Sagara

Total population
- 79,000 (1987)

Regions with significant populations
- Tanzania Morogoro Region (Kilosa District) Dodoma Region (Mpwapwa District)

Languages
- Sagara & Swahili

Religion
- Majority Islam, Minority Christianity and African Traditional Religion

Related ethnic groups
- Zaramo, Kami, Nguu, Kaguru & other Bantu peoples

= Sagara people =

Ethnic group from Morogoro and Dodoma Region of Tanzania

The Sagara or Sagala, also called Kwifa or sometimes called Ziraha are a Bantu, matrilineal ethnic group from northern Morogoro Region of Tanzania specifically indigenous to the Kilosa District and Dodoma Region's Mpwapwa District in Tanzania.

==Population and geography==
A total of 31,609 people were living in Sagara in 1957. The majority of them live in the Morogoro Region, the southern portion of Kilosa District (18,555), and the nearby southwestern portions of Mpwapwa District (6,581). There is a shortage of trustworthy demographic data. The mountainous areas that make up the core of their ancestral country are home to a sizable population. About two-thirds of the 3,500 square miles that this group resides in are in Kilosa District, with the remaining portion mostly located in the southeast Mpwapwa District. However, it was difficult to pinpoint the exact limits of their tribal area. This region seems to have a similar climate and terrain to Ukaguru. In 1987 the Sagara population was estimated to number 79,000. Most of the Sagara are Muslim.

==History and Matriarchy==
According to the Sagara, they moved north through the Ruaha Valley from Uzungwa in Uhehe. Kidanamhale, a Bena, was their fabled ancestor. Although the matrilineages within each clan are exogamous, it is unknown if the clans themselves are as well. The Sagara are divided into a number of matri-clans (idalior ikungugo). These clans' names—Bena, Nyonga, Simikwa, Nzelu, Nyagatwa, Hanila, Mpwombwe, Kami, Himbila, Zimimiza, Mlali, Mwenda, Dete, Gwana, Hafimwa, Ponda, Saganza, and Mongela—partially match those of the Kaguru, Ngulu, and Luguru.

The Sagara had multiple headmen and two chiefs during the height of British indirect rule, but these roles were eliminated upon Tanganyikan independence in 1961. The Sagara traditionally resided in fortified communities that were mainly structured around a core matrilineage. In contrast to the few lineage elders who, with ability and experience, ran their own villages centred on their sisters and daughters, the majority of males resided outside of their original community (uxorilocally) and were viewed as being in a rather subservient position. Due to the caravan trade, the region also saw a significant influx of immigrant Africans. A leader (mwenyegoha) was chosen by the local Sagara lineage chief to act as his spokesperson with regard to these strangers. Local matrilineages also had land and were entitled to its distribution.
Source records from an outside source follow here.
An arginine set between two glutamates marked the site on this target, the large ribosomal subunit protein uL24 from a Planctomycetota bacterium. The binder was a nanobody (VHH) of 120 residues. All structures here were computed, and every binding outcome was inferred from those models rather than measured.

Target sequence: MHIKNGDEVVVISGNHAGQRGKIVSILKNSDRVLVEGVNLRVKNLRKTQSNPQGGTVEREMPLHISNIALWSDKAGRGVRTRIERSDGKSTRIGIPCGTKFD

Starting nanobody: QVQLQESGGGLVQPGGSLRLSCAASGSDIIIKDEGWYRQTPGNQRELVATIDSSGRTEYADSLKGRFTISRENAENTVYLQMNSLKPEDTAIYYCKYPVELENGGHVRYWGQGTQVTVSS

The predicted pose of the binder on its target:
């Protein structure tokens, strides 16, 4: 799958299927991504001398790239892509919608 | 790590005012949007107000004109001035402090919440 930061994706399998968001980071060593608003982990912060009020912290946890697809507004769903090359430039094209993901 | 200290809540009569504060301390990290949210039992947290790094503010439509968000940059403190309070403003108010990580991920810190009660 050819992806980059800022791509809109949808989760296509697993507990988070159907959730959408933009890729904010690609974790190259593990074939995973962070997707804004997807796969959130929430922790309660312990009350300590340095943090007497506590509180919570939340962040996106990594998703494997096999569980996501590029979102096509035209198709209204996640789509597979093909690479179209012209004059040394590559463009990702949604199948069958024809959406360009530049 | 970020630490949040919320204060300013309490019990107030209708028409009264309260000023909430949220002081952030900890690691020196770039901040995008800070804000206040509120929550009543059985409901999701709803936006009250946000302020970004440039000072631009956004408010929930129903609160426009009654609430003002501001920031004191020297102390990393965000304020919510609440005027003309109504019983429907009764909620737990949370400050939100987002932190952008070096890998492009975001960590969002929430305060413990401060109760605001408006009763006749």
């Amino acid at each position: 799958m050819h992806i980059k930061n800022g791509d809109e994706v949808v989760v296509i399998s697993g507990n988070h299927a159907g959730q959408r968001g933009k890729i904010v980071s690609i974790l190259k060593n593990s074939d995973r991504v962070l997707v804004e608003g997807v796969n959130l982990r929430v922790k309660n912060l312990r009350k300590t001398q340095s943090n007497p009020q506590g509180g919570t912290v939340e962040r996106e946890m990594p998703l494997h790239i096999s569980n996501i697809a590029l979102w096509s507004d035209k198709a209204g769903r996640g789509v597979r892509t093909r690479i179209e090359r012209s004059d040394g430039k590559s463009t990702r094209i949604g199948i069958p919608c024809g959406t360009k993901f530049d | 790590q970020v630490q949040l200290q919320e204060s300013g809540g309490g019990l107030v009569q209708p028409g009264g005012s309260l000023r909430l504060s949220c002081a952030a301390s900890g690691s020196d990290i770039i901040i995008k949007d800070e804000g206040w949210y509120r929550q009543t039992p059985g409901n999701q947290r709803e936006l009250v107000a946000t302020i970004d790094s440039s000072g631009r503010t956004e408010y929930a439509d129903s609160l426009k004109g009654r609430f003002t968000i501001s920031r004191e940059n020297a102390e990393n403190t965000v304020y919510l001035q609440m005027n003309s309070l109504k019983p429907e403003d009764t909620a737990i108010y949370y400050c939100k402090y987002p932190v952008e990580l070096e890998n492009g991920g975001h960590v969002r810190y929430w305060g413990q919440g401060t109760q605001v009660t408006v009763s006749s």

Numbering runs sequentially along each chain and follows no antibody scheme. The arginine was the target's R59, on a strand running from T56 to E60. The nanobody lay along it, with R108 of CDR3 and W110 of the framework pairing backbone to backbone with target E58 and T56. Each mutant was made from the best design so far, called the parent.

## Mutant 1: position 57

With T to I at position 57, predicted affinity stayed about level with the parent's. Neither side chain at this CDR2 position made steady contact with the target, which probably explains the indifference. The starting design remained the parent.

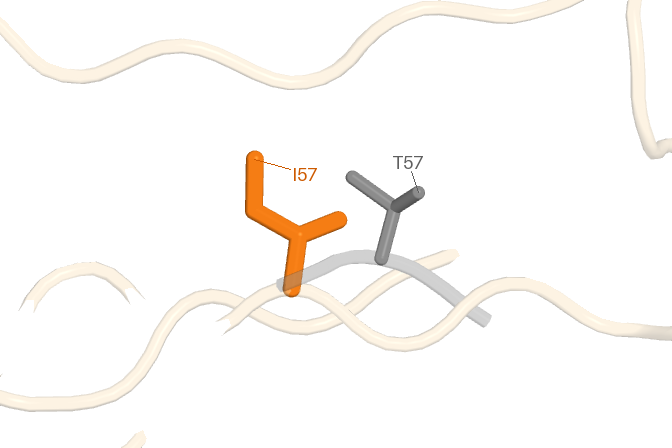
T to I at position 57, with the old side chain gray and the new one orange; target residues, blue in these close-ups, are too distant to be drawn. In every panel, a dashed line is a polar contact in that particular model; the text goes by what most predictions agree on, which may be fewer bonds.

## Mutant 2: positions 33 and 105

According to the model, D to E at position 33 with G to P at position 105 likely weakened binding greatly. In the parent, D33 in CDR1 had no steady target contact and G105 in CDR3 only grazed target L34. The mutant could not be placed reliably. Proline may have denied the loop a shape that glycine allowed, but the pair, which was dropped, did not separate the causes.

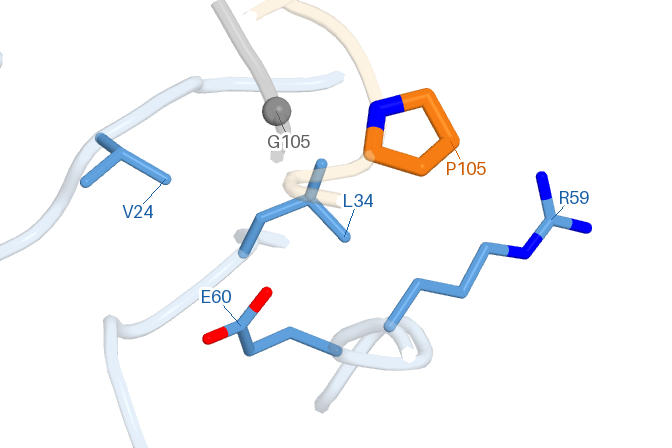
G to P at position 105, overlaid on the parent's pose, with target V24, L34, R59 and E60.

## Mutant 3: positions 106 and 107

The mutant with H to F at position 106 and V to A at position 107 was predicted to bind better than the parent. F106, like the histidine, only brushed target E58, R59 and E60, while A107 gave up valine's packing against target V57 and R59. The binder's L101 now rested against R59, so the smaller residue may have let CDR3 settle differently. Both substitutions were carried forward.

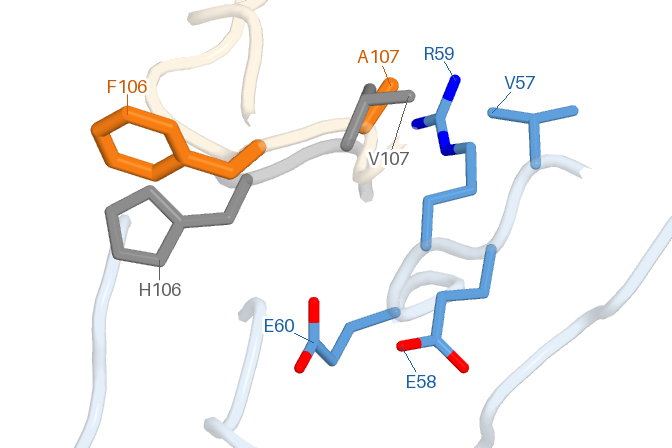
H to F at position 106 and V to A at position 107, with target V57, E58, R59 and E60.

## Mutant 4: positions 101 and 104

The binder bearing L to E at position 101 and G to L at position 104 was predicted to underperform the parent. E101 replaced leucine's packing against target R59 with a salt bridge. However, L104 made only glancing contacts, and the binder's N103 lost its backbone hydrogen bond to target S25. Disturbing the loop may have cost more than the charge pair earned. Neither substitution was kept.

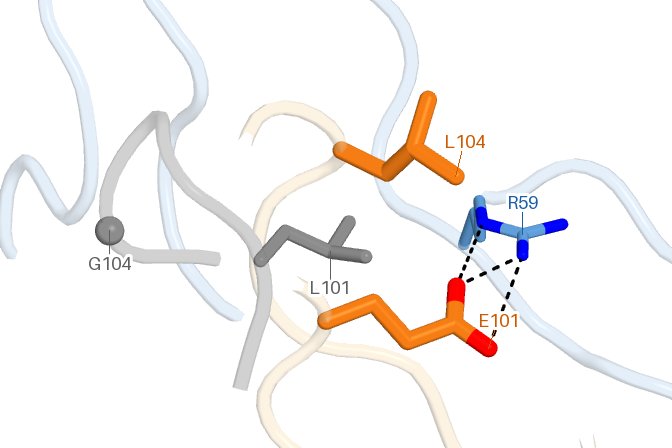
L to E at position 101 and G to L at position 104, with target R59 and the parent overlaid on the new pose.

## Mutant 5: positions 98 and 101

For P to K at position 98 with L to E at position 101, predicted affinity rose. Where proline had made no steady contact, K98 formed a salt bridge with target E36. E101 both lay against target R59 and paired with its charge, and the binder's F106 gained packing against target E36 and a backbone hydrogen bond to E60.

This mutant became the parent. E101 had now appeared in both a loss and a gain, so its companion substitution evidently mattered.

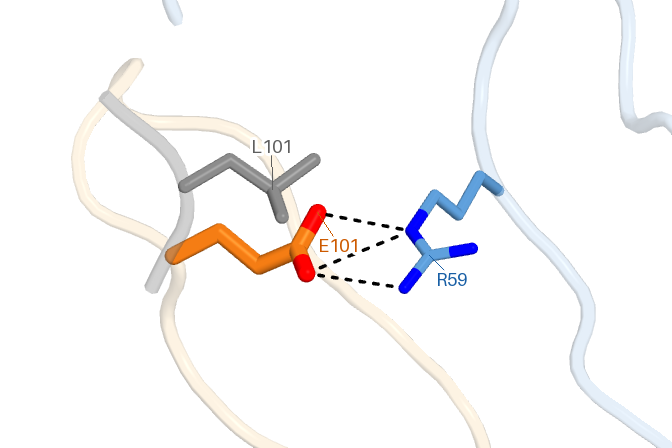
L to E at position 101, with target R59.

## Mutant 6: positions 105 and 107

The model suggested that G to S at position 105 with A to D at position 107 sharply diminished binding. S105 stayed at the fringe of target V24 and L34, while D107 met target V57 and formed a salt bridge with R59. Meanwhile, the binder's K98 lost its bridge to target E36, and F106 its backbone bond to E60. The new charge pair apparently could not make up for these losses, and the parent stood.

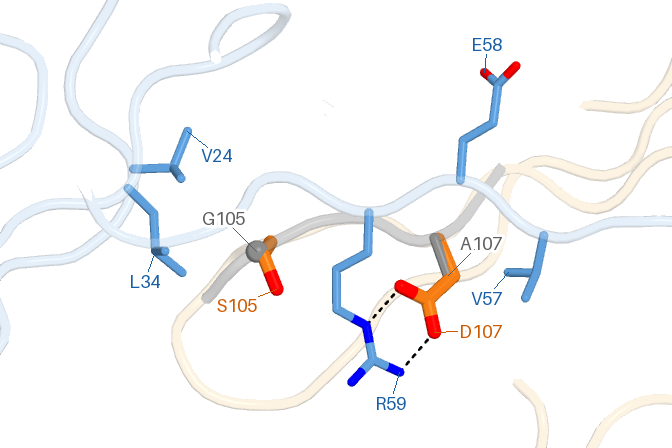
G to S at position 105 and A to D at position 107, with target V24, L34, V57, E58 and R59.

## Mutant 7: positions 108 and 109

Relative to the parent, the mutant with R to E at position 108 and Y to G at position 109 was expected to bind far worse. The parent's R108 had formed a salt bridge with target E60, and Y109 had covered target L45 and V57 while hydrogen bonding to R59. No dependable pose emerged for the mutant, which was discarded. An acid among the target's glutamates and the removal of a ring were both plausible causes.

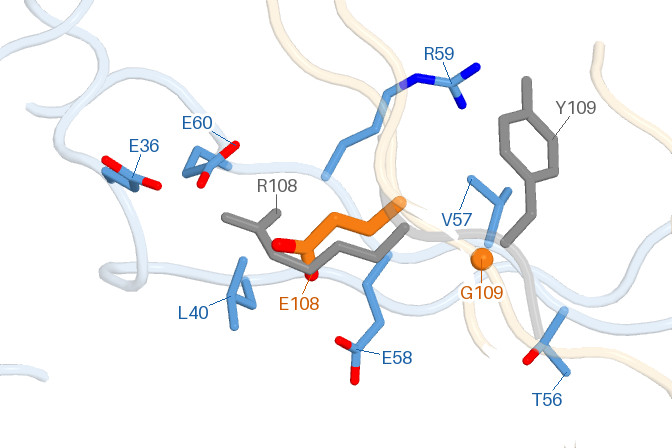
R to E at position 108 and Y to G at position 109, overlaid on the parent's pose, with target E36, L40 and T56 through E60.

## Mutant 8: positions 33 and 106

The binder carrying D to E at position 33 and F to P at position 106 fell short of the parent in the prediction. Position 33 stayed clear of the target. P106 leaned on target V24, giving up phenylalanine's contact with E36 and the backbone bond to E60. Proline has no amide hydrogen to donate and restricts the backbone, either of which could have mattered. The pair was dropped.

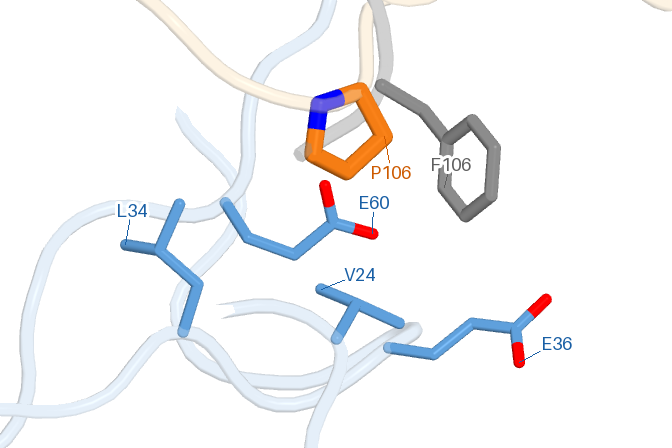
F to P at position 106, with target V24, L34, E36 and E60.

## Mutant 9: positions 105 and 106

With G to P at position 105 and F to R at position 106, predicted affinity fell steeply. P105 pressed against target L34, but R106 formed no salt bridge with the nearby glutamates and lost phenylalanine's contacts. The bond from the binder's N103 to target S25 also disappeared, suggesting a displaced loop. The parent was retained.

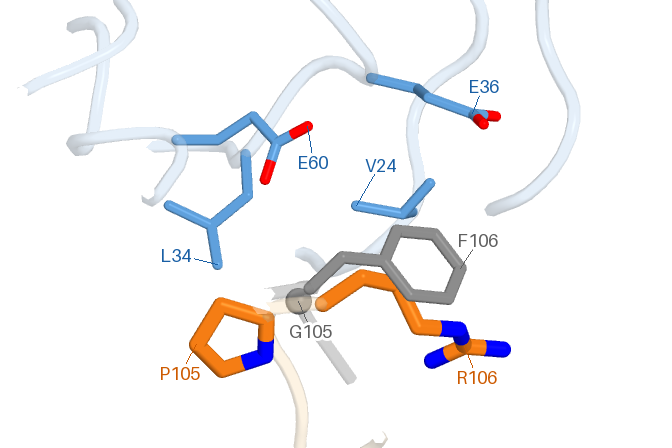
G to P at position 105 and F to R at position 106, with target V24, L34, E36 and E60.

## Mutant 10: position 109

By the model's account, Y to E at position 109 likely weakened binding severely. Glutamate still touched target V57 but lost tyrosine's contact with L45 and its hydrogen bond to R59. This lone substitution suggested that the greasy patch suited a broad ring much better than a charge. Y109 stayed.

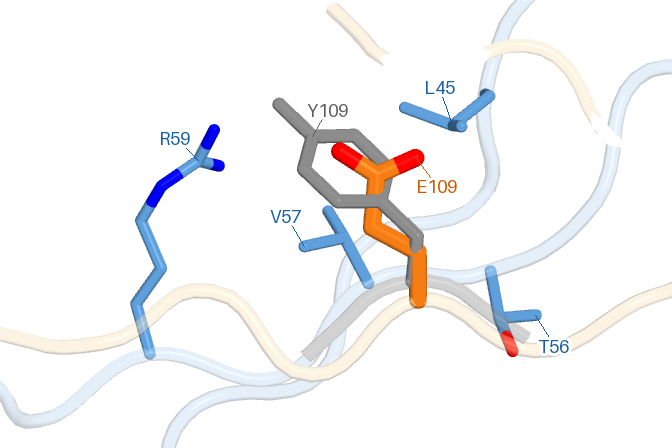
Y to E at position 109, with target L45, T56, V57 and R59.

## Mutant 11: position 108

Only in the hill and mountain regions is it feasible to locate homelands with a uniform Sagara population, while most of Usagara is now sisal plantations with a considerable number of foreign labourers as of the 1950s. Because of the caravan trade, there have long been sizable colonies of foreign Arabs and Africans in the region. Numerous Sagara were converted to Roman Catholicism and Islam.

==Religion==
Propitiation of matrilineal ancestor spirits was a part of most rituals and celebrations. During droughts, Kaguru and Luguru rainmakers were contacted. Many lineage rites were conducted by joking partners (watani).

Historically Sagara sexes had their upper and lower front teeth filed into triangle notches. With the exception of the crown, both men and women shaved their heads. Women wore a similar apron (usambu), while men wore a tiny bark kilt (ilupato). Both sexes engaged in some decorative scarification of the forehead and sides of the head.

==Birth==
Some Sagara claim that breech deliveries (kigego) and twins were never killed; others claim that these children were killed or left at a crossroads. The umbilical cord is never cut after delivery; it is left to dry. For seven days, the mother and kid are kept indoors.

==Intiation==
Sagara youth circumcision was not common in the past, but it is now the norm. During puberty, girls get small cuts on their genitalia. These initiation ceremonies are performed by individuals known as muhunga. Nyemi are the rites for girls.

==Marriage==
Before a young Sagara person asks her parents to consider his suit, a girl is given a sign of beads that she must accept. Previously paid in chickens, goats, and hoes, bridewealth is now paid in cash. Although it used to be little, bridewealth is reportedly increasing in value. However, the girl's parents reportedly endured a lengthy time of bride-service. The sororate was a practice where a man may have multiple women of the same matrilineage. Widows were traditionally inherited matrilineally by the sons of the deceased's siblings. Cross-cousin unions are permitted.

When a man committed adultery with an elder's wife, he or his family members were frequently lost as slaves and penalised. Smaller fines for hoes and livestock were typically imposed. Bloodwealth was paid in forfeited kin, particularly women, or murderers were killed.